In the instant case, it is even clearer than in Yox that the General Assembly has
superseded a general provision of LE §9-502 – this time, subsection (b) – in the specific
provisions concerning occupational hearing loss. The consequence that PMA posits as
absurd is thus precisely the consequence that the General Assembly intended.
4. Summary
When the specific provisions relating to occupational hearing loss were added to the
Act in 1967, they did not include a last injurious exposure rule. Indeed, the statutory
sections providing for the impleading of multiple employers and the allocation of liability
directly contradicted that rule. The arbitrary bright-line rule of the last injurious exposure
rule was superseded by a different bright-line allocation rule (equal shares) that was subject
to modification if there was evidence that supported modification of an equal-share
allocation. In the context of the entire Act, the fact that the occupational hearing loss
provisions express liability on a claim by reference to employers and do not specifically
mention insurers does not exempt insurers from those provisions.

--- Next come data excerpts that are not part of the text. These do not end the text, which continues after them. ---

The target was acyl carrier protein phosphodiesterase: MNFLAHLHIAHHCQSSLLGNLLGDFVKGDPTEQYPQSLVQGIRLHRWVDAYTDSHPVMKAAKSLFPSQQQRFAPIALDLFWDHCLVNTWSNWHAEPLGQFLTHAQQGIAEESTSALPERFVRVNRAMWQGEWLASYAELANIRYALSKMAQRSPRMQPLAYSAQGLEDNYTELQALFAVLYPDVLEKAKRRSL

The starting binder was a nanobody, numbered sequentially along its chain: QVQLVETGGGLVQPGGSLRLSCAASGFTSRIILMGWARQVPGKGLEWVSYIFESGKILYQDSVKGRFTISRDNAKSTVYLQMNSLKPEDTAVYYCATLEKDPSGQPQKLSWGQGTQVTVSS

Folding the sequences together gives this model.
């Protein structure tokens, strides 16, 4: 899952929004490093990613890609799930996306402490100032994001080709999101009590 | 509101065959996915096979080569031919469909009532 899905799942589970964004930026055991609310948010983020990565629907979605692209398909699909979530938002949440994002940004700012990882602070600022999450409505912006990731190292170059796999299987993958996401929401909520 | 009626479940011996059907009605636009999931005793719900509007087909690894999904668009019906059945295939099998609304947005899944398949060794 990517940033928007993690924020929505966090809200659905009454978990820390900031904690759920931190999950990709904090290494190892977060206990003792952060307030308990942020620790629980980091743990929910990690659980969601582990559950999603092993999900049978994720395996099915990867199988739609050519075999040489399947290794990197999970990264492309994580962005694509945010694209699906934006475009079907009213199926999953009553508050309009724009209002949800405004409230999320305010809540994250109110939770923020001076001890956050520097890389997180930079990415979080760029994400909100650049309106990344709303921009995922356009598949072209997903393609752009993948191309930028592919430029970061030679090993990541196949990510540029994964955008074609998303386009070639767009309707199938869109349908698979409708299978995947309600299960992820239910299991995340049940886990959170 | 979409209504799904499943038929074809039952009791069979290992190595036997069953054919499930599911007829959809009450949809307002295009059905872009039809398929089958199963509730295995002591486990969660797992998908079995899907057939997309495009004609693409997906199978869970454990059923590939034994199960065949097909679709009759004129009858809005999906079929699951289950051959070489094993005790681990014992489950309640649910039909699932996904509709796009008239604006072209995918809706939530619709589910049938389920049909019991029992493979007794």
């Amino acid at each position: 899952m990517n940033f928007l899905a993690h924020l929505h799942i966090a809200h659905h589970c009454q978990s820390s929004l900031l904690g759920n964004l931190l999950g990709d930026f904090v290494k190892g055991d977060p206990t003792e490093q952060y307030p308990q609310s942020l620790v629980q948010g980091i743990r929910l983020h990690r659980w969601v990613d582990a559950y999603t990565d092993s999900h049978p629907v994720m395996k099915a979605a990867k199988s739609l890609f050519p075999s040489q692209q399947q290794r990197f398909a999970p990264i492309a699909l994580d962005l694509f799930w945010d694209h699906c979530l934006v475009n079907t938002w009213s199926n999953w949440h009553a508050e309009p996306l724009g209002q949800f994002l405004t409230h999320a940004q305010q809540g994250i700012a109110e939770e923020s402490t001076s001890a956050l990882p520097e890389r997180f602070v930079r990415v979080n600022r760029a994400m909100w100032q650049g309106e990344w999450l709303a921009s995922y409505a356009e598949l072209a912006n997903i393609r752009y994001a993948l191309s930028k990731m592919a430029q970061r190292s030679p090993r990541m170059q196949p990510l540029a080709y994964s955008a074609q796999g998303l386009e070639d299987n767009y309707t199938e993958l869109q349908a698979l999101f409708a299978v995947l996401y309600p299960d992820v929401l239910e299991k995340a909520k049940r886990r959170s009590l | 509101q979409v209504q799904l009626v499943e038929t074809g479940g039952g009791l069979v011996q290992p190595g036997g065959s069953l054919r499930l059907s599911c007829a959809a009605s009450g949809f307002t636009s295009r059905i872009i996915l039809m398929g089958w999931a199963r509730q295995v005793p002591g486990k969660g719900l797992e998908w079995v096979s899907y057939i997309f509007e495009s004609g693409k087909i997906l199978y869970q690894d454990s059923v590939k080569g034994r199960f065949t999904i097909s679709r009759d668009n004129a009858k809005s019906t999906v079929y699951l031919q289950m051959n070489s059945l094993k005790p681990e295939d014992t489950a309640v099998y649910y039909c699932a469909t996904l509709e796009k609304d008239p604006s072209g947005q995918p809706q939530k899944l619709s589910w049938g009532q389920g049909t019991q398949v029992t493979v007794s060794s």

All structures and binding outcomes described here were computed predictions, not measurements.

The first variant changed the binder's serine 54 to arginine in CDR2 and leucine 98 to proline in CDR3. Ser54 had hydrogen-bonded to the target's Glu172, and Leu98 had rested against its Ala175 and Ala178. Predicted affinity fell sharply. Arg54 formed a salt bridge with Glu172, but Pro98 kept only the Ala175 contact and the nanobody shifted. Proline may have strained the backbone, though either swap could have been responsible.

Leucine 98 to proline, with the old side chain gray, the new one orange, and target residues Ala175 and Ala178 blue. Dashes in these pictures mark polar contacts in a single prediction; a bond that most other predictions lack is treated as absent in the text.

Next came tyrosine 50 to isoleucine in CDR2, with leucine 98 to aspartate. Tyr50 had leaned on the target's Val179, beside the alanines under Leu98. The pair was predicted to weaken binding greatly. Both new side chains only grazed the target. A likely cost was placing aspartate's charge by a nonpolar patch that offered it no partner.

25 The dissent in Yox advanced such an argument. 380 Md. at 338-41. 29 The legislative history of the last injurious exposure rule in Maryland indicates that
it operates sequentially – first applied to employers to identify the liable employer and then,
if that employer is not self-insured, to its insurer(s) to identify the one insurer to be
responsible for paying the claim. This is antithetical to the regime created by the
occupational hearing loss provisions, both substantively (apportionment) and procedurally
(impleader). Further, there is no indication in the available legislative history that the
General Assembly believed that a claim for occupational hearing loss would be subject to
the last injurious exposure rule. Finally, as the State’s highest court held in Yox, a general
provision governing occupational diseases in LE §9-502 must give way when inconsistent
with the approach that the General Assembly has specified for claims of occupational
hearing loss.
III
Conclusion
For the reasons set forth above, we agree with the Commission and the Circuit Court
that the last injurious exposure rule does not apply in allocating liability among insurers of
liable employers for claims of occupational hearing loss under the Act. Accordingly, PMA
may not invoke that rule to deny its appropriate share of liability for Mr. Cree’s claim.
JUDGMENT OF THE CIRCUIT COURT FOR PRINCE GEORGE’S COUNTY AFFIRMED. COSTS TO BE PAID BY APPELLANT.